«La certitude que tout est écrit nous annule ou fait de nous des fantômes» (Jorge Luis Borges, Fictions, « La bibliothèque de Babel »)
Cette phrase en épigraphe à F., le premier roman de l’écrivain français Luis Seabra, à paraître le 27 août 2014 aux éditions Rivages, est un défi en même temps qu’un aveu d’humilité, pour un roman qui court en effet le risque d’apparaître comme un pâle fantôme dans l’ombre de ces aînés extraordinaires, «Le procès» de Kafka et «Fictions» de Borges.
Prolongeant ces idées chères à certains hommes politiques de détecter la délinquance dès le plus jeune âge, de façon préventive, et de multiplier le nombre de prisons pour "défendre" la société, Luis Seabra imagine un monde totalitaire et effrayant apparenté au nôtre, un pays recouvert de centres de réclusions, où tous les individus, enfants ou adultes, potentiellement asociaux ou dangereux pour la société peuvent se retrouver enfermés entre quatre murs sans savoir pourquoi, et soumis à des programmes barbares de «reconditionnement», comprenant notamment des séances de lecture contraintes, pour leur faire accepter docilement leur destin de prisonnier.

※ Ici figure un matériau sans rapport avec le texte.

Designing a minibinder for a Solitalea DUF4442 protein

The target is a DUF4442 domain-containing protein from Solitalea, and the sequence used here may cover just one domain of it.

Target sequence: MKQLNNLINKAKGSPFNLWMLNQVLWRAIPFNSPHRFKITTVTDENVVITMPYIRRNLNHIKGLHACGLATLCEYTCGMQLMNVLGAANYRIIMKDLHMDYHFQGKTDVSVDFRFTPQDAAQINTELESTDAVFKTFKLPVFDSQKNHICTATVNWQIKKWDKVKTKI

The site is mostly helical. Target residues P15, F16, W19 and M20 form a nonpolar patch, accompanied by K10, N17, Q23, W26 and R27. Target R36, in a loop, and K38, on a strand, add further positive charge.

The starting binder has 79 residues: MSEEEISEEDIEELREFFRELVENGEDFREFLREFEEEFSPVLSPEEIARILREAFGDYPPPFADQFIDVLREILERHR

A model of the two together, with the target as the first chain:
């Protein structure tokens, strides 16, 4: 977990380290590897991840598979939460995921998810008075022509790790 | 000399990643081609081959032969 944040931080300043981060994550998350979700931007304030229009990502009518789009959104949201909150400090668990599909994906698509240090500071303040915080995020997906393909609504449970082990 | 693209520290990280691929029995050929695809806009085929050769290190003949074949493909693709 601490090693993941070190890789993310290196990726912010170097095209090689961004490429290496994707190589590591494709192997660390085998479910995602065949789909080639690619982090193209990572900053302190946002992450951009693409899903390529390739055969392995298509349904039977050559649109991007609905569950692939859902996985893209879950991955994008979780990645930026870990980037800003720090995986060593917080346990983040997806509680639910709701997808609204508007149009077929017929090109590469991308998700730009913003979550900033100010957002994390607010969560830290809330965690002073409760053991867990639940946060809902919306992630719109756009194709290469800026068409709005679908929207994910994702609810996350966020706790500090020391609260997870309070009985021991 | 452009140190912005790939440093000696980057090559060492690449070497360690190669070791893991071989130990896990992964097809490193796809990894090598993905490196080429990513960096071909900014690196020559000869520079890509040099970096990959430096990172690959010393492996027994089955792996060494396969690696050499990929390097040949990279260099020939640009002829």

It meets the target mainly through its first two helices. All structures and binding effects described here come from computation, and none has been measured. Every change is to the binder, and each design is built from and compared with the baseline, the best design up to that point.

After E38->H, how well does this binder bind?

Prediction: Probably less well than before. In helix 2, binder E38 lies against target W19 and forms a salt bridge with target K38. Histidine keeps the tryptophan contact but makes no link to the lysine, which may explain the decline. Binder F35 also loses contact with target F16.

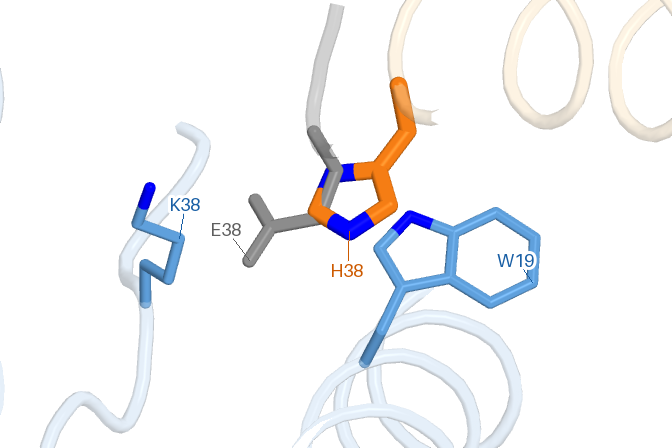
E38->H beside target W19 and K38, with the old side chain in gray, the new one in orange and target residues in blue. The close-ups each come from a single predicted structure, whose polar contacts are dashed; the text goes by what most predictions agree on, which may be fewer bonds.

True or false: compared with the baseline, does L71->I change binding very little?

«Il fallait pour commencer se débarrasser de la notion de faute et de ses corollaires, tout le lexique lié au châtiment. Le criminel n’était pas plus fautif de commettre un délit qu’un chien enragé de mordre un passant. Tous les experts s’accordaient désormais pour dire qu’il existait des prédispositions irréversibles à l’asocialité, à la marginalité et au crime, qui faisaient de certains individus des dangers permanents pour l’ordre social. […] Plus d’un dixième de la population se retrouvait à présent en situation de "séparation effective", euphémisme utilisé par l’administration qui avait banni le terme d’enfermement.»
Linz, un avocat, est l’un de ces détenus, ignorant les causes de son enfermement, ainsi que, semble-t-il, l’administration pénitentiaire.

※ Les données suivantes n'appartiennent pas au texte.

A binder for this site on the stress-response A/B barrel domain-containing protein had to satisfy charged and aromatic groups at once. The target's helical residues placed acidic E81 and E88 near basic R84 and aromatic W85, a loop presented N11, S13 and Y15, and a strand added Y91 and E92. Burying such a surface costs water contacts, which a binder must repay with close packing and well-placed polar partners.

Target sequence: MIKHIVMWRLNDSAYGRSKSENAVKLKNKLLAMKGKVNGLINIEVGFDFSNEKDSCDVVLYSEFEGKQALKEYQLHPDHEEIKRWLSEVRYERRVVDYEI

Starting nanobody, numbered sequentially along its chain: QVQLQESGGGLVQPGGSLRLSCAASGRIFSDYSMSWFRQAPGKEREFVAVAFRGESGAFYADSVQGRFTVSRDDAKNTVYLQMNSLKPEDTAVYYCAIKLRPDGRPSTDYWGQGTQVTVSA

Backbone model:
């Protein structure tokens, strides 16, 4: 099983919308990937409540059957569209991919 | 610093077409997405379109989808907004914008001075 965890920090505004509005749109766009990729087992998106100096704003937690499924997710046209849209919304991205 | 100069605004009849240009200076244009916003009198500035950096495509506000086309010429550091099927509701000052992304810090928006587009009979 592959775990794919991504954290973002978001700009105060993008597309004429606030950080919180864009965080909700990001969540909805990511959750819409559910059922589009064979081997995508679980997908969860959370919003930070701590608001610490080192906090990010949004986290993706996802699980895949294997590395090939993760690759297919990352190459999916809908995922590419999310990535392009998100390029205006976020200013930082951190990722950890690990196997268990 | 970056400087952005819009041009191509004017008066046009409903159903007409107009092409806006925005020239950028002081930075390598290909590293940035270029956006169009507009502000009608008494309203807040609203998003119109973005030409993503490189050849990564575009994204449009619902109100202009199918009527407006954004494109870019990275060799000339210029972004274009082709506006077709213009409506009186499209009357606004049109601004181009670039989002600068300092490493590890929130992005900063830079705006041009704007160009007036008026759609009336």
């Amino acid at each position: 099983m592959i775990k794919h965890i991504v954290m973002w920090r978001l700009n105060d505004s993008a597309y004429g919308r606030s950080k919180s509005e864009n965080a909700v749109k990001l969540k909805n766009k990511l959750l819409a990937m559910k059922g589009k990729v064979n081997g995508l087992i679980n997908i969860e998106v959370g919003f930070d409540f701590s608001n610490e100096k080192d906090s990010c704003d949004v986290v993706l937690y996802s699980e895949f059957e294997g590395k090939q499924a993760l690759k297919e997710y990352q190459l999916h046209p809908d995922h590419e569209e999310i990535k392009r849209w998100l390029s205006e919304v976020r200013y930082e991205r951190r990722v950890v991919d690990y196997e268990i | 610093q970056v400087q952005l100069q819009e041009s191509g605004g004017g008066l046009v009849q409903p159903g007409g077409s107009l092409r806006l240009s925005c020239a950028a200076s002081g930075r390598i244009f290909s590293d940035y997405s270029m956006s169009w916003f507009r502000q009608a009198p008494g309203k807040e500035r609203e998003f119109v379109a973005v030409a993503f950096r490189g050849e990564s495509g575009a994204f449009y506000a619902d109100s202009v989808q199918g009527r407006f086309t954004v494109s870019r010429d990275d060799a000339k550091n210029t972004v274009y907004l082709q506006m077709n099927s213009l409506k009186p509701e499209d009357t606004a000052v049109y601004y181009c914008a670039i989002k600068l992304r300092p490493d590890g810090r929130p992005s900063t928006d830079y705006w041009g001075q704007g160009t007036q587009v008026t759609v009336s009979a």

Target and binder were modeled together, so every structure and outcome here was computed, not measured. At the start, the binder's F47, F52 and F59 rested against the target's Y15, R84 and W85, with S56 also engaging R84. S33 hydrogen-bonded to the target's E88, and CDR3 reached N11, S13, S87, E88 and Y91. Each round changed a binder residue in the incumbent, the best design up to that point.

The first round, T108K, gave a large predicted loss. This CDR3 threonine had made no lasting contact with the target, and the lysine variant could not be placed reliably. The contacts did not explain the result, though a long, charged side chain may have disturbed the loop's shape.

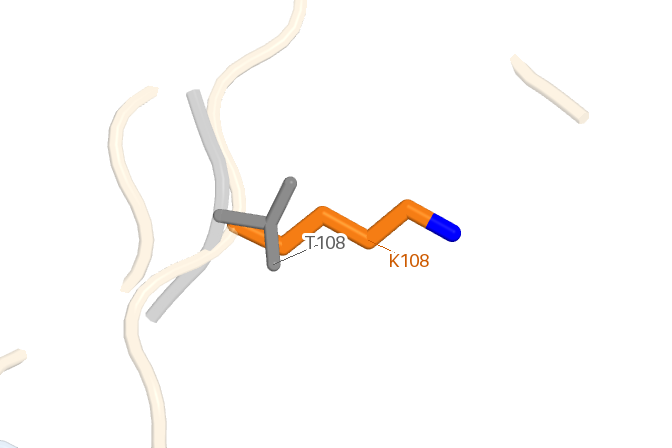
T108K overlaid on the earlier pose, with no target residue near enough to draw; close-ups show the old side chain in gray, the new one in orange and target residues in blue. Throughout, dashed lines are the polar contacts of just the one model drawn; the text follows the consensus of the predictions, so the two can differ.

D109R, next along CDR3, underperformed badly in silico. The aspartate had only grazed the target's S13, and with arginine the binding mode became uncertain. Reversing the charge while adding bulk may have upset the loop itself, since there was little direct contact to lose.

Au fur et à mesure qu’on avance dans ce récit en trois parties, autour des voix de trois narrateurs, et que les éléments de l’histoire se dévoilent au lecteur dont la vision devient panoptique, les chausse-trappes et passages souterrains se multiplient à l’intérieur du récit, et tous les personnages porteurs d’un espoir initial s’avèrent finalement non fiables ou manipulateurs, révélant leurs masques grimaçants et leur double ou triple fond.

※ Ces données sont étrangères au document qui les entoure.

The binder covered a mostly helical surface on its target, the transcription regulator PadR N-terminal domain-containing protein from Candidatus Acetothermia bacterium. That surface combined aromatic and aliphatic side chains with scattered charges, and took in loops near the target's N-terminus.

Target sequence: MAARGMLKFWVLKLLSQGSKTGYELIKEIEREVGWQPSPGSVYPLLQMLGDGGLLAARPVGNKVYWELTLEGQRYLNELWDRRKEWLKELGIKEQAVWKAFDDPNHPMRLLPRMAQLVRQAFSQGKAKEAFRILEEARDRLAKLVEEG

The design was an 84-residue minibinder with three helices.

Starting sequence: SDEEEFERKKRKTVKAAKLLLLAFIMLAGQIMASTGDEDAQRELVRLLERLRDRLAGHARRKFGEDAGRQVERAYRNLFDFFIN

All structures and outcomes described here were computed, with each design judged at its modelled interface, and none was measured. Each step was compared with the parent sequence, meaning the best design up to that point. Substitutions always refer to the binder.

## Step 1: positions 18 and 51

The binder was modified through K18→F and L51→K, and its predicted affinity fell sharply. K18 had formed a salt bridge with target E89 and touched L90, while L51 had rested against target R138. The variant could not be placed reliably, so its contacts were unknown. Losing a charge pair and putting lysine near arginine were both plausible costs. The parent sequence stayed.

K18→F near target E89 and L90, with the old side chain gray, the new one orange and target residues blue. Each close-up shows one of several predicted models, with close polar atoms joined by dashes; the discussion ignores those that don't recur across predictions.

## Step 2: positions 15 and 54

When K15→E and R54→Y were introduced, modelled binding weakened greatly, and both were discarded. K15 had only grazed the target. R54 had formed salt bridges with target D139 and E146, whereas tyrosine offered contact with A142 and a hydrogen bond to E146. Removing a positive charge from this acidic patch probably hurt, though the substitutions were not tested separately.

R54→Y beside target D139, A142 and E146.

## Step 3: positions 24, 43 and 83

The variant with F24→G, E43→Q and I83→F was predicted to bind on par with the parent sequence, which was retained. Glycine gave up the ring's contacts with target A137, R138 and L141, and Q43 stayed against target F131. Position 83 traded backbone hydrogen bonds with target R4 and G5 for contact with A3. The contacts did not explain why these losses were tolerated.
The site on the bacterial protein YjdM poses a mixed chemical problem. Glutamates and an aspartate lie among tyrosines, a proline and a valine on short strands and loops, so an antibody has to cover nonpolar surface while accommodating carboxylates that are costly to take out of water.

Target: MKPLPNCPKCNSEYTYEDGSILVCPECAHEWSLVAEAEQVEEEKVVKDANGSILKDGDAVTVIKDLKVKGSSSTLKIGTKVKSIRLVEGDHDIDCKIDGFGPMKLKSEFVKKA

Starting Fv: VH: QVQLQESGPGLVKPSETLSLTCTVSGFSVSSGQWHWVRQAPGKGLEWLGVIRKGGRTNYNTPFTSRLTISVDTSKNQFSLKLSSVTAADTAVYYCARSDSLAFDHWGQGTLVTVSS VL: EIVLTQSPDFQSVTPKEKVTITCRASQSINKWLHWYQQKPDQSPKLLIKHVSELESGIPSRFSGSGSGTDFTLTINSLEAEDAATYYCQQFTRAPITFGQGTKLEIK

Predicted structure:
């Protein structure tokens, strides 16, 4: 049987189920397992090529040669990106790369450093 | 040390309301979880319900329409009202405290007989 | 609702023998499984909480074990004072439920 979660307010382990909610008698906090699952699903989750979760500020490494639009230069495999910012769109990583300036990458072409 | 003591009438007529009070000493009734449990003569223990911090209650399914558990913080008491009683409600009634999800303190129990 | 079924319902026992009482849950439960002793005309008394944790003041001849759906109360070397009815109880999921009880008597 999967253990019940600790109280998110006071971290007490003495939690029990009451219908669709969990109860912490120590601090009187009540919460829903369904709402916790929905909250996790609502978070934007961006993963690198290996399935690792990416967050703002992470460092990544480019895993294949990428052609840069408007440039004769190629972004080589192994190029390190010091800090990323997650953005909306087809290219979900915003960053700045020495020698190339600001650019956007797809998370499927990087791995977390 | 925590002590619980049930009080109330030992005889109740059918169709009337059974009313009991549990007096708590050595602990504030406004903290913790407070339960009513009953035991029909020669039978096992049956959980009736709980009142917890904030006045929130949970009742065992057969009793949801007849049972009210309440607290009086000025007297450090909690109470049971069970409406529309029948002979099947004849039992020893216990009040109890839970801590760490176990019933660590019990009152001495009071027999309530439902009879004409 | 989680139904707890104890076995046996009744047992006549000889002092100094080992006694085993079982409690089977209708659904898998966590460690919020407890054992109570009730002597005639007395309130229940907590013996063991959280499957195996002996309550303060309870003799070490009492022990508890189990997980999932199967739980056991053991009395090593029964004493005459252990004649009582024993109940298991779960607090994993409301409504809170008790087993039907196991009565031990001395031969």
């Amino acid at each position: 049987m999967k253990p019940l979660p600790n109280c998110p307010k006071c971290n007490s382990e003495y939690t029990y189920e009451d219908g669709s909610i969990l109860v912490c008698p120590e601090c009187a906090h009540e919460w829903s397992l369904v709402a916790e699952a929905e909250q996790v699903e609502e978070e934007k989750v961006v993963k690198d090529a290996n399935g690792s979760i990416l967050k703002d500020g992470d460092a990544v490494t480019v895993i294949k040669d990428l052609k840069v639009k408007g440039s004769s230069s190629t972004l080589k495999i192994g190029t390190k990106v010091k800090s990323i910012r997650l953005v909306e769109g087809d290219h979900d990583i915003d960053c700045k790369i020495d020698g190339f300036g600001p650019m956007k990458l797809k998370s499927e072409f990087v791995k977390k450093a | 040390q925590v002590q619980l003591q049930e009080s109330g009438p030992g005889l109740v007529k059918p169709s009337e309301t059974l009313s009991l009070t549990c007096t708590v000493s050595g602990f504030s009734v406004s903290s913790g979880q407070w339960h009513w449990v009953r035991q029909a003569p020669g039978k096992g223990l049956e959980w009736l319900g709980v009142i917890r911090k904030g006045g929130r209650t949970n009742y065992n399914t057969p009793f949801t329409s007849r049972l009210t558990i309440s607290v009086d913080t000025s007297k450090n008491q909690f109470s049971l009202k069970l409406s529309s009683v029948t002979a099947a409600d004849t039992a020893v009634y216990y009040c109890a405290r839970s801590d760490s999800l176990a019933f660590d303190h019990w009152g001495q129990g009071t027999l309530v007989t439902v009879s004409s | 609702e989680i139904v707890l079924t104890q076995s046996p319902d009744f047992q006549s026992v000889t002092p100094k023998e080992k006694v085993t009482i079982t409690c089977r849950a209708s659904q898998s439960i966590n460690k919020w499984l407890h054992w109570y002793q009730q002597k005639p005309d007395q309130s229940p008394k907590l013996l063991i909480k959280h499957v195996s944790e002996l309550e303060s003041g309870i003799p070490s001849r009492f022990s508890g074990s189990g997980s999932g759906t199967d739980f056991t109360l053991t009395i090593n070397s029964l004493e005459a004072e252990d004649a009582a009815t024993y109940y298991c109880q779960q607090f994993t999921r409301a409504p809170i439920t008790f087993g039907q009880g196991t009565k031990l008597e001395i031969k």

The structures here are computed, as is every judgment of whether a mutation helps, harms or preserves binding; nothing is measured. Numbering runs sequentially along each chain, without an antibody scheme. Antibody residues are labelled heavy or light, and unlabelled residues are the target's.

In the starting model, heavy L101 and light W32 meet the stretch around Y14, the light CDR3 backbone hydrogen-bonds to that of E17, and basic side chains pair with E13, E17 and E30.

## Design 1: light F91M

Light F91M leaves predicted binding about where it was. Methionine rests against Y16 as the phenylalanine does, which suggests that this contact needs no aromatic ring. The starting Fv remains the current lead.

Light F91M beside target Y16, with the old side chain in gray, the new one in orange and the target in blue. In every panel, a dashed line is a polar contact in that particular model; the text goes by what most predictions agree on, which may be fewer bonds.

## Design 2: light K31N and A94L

F. donne envie de suivre le parcours à venir d’un écrivain apparemment fasciné par Foucault. Mais à ce roman bref, d’une centaine de pages, écrit de manière froide, quasiment clinique, construisant dans les pas de Borges une histoire-labyrinthe aux multiples angles morts, il manque la limpidité du récit, si magique chez le grand maître argentin, pour réussir totalement cette alchimie complexe du clair et de l’obscur.